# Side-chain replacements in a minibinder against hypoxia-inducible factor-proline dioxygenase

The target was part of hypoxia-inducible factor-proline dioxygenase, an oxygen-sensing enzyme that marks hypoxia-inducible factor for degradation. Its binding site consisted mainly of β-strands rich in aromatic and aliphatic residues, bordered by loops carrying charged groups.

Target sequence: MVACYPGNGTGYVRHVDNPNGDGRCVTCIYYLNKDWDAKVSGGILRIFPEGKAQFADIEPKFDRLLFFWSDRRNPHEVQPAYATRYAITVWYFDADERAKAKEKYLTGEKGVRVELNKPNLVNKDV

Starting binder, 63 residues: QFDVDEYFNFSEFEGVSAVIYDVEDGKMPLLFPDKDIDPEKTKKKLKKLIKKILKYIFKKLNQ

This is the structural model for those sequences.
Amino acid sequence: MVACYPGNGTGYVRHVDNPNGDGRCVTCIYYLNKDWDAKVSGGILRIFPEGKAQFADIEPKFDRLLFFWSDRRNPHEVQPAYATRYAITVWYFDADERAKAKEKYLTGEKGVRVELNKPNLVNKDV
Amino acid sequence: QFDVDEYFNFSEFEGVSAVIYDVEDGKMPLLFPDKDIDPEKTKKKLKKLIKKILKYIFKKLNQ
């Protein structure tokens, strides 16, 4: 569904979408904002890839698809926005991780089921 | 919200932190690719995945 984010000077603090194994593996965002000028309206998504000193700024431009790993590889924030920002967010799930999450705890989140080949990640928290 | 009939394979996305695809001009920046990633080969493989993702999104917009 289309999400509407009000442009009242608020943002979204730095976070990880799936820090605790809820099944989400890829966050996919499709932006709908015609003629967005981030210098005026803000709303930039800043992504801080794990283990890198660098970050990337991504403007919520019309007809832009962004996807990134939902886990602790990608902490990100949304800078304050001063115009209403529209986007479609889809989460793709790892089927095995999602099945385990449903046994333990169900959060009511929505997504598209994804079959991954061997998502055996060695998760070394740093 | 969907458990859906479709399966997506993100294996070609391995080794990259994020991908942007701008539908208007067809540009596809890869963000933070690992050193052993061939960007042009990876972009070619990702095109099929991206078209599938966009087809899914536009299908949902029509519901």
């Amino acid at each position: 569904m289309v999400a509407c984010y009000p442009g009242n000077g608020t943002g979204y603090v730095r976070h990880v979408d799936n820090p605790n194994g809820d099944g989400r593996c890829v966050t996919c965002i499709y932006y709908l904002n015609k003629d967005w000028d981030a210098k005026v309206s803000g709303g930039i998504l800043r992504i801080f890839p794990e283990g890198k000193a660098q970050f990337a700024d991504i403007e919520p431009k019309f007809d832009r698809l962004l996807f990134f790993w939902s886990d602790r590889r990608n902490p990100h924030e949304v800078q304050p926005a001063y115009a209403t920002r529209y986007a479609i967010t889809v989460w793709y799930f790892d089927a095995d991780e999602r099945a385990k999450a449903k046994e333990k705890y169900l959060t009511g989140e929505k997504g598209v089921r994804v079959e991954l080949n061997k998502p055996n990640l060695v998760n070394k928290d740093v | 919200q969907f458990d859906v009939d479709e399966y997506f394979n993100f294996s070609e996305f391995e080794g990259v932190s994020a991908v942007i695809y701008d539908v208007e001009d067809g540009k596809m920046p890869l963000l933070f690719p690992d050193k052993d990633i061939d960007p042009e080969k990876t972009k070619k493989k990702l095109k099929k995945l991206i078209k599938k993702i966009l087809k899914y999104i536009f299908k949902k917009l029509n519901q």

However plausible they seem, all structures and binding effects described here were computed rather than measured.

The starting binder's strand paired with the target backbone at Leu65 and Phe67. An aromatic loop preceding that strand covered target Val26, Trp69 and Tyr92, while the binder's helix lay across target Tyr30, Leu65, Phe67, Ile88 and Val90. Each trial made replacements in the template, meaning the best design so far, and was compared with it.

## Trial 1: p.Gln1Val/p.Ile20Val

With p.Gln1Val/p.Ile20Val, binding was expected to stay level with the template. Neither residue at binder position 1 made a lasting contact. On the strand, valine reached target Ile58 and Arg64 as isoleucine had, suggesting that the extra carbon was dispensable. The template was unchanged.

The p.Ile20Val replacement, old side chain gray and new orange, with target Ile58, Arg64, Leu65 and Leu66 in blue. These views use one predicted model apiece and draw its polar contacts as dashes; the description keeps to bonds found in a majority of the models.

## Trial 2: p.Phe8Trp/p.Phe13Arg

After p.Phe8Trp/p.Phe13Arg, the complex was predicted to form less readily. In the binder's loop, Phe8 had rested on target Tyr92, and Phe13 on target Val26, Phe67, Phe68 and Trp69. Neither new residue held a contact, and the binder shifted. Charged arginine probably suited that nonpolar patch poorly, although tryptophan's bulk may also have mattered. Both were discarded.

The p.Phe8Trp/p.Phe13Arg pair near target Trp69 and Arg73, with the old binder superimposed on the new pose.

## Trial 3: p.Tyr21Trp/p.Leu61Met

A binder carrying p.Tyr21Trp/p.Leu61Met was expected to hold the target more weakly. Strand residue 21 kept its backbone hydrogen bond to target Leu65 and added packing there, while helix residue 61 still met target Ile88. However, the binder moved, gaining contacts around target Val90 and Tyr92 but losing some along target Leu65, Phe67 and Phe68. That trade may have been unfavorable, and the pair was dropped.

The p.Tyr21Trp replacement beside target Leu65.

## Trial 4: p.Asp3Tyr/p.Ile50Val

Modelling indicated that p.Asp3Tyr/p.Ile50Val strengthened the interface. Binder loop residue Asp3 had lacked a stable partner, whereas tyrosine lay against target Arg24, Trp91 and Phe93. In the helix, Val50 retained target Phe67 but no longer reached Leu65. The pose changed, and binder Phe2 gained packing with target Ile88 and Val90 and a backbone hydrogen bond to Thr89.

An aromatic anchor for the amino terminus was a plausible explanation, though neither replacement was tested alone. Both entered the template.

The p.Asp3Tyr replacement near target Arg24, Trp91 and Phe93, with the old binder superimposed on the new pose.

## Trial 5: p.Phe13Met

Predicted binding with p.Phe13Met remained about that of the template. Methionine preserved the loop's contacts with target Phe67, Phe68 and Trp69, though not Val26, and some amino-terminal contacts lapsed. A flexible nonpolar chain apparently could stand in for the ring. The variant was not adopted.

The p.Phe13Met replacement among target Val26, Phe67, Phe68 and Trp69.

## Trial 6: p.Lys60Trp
※ ※ ※
→ Problem to solve
Every record needs to be reproduced exactly, with none skipped.

→ Written response
# Side-chain replacements in a minibinder against hypoxia-inducible factor-proline dioxygenase

The target was part of hypoxia-inducible factor-proline dioxygenase, an oxygen-sensing enzyme that marks hypoxia-inducible factor for degradation. Its binding site consisted mainly of β-strands rich in aromatic and aliphatic residues, bordered by loops carrying charged groups.

Target sequence: MVACYPGNGTGYVRHVDNPNGDGRCVTCIYYLNKDWDAKVSGGILRIFPEGKAQFADIEPKFDRLLFFWSDRRNPHEVQPAYATRYAITVWYFDADERAKAKEKYLTGEKGVRVELNKPNLVNKDV

Starting binder, 63 residues: QFDVDEYFNFSEFEGVSAVIYDVEDGKMPLLFPDKDIDPEKTKKKLKKLIKKILKYIFKKLNQ

This is the structural model for those sequences.
Amino acid sequence: MVACYPGNGTGYVRHVDNPNGDGRCVTCIYYLNKDWDAKVSGGILRIFPEGKAQFADIEPKFDRLLFFWSDRRNPHEVQPAYATRYAITVWYFDADERAKAKEKYLTGEKGVRVELNKPNLVNKDV
Amino acid sequence: QFDVDEYFNFSEFEGVSAVIYDVEDGKMPLLFPDKDIDPEKTKKKLKKLIKKILKYIFKKLNQ
């Protein structure tokens, strides 16, 4: 569904979408904002890839698809926005991780089921 | 919200932190690719995945 984010000077603090194994593996965002000028309206998504000193700024431009790993590889924030920002967010799930999450705890989140080949990640928290 | 009939394979996305695809001009920046990633080969493989993702999104917009 289309999400509407009000442009009242608020943002979204730095976070990880799936820090605790809820099944989400890829966050996919499709932006709908015609003629967005981030210098005026803000709303930039800043992504801080794990283990890198660098970050990337991504403007919520019309007809832009962004996807990134939902886990602790990608902490990100949304800078304050001063115009209403529209986007479609889809989460793709790892089927095995999602099945385990449903046994333990169900959060009511929505997504598209994804079959991954061997998502055996060695998760070394740093 | 969907458990859906479709399966997506993100294996070609391995080794990259994020991908942007701008539908208007067809540009596809890869963000933070690992050193052993061939960007042009990876972009070619990702095109099929991206078209599938966009087809899914536009299908949902029509519901």
């Amino acid at each position: 569904m289309v999400a509407c984010y009000p442009g009242n000077g608020t943002g979204y603090v730095r976070h990880v979408d799936n820090p605790n194994g809820d099944g989400r593996c890829v966050t996919c965002i499709y932006y709908l904002n015609k003629d967005w000028d981030a210098k005026v309206s803000g709303g930039i998504l800043r992504i801080f890839p794990e283990g890198k000193a660098q970050f990337a700024d991504i403007e919520p431009k019309f007809d832009r698809l962004l996807f990134f790993w939902s886990d602790r590889r990608n902490p990100h924030e949304v800078q304050p926005a001063y115009a209403t920002r529209y986007a479609i967010t889809v989460w793709y799930f790892d089927a095995d991780e999602r099945a385990k999450a449903k046994e333990k705890y169900l959060t009511g989140e929505k997504g598209v089921r994804v079959e991954l080949n061997k998502p055996n990640l060695v998760n070394k928290d740093v | 919200q969907f458990d859906v009939d479709e399966y997506f394979n993100f294996s070609e996305f391995e080794g990259v932190s994020a991908v942007i695809y701008d539908v208007e001009d067809g540009k596809m920046p890869l963000l933070f690719p690992d050193k052993d990633i061939d960007p042009e080969k990876t972009k070619k493989k990702l095109k099929k995945l991206i078209k599938k993702i966009l087809k899914y999104i536009f299908k949902k917009l029509n519901q």

However plausible they seem, all structures and binding effects described here were computed rather than measured.

The starting binder's strand paired with the target backbone at Leu65 and Phe67. An aromatic loop preceding that strand covered target Val26, Trp69 and Tyr92, while the binder's helix lay across target Tyr30, Leu65, Phe67, Ile88 and Val90. Each trial made replacements in the template, meaning the best design so far, and was compared with it.

## Trial 1: p.Gln1Val/p.Ile20Val

With p.Gln1Val/p.Ile20Val, binding was expected to stay level with the template. Neither residue at binder position 1 made a lasting contact. On the strand, valine reached target Ile58 and Arg64 as isoleucine had, suggesting that the extra carbon was dispensable. The template was unchanged.

The p.Ile20Val replacement, old side chain gray and new orange, with target Ile58, Arg64, Leu65 and Leu66 in blue. These views use one predicted model apiece and draw its polar contacts as dashes; the description keeps to bonds found in a majority of the models.

## Trial 2: p.Phe8Trp/p.Phe13Arg

After p.Phe8Trp/p.Phe13Arg, the complex was predicted to form less readily. In the binder's loop, Phe8 had rested on target Tyr92, and Phe13 on target Val26, Phe67, Phe68 and Trp69. Neither new residue held a contact, and the binder shifted. Charged arginine probably suited that nonpolar patch poorly, although tryptophan's bulk may also have mattered. Both were discarded.

The p.Phe8Trp/p.Phe13Arg pair near target Trp69 and Arg73, with the old binder superimposed on the new pose.

## Trial 3: p.Tyr21Trp/p.Leu61Met

A binder carrying p.Tyr21Trp/p.Leu61Met was expected to hold the target more weakly. Strand residue 21 kept its backbone hydrogen bond to target Leu65 and added packing there, while helix residue 61 still met target Ile88. However, the binder moved, gaining contacts around target Val90 and Tyr92 but losing some along target Leu65, Phe67 and Phe68. That trade may have been unfavorable, and the pair was dropped.

The p.Tyr21Trp replacement beside target Leu65.

## Trial 4: p.Asp3Tyr/p.Ile50Val

Modelling indicated that p.Asp3Tyr/p.Ile50Val strengthened the interface. Binder loop residue Asp3 had lacked a stable partner, whereas tyrosine lay against target Arg24, Trp91 and Phe93. In the helix, Val50 retained target Phe67 but no longer reached Leu65. The pose changed, and binder Phe2 gained packing with target Ile88 and Val90 and a backbone hydrogen bond to Thr89.

An aromatic anchor for the amino terminus was a plausible explanation, though neither replacement was tested alone. Both entered the template.

The p.Asp3Tyr replacement near target Arg24, Trp91 and Phe93, with the old binder superimposed on the new pose.

## Trial 5: p.Phe13Met

Predicted binding with p.Phe13Met remained about that of the template. Methionine preserved the loop's contacts with target Phe67, Phe68 and Trp69, though not Val26, and some amino-terminal contacts lapsed. A flexible nonpolar chain apparently could stand in for the ring. The variant was not adopted.

The p.Phe13Met replacement among target Val26, Phe67, Phe68 and Trp69.

## Trial 6: p.Lys60Trp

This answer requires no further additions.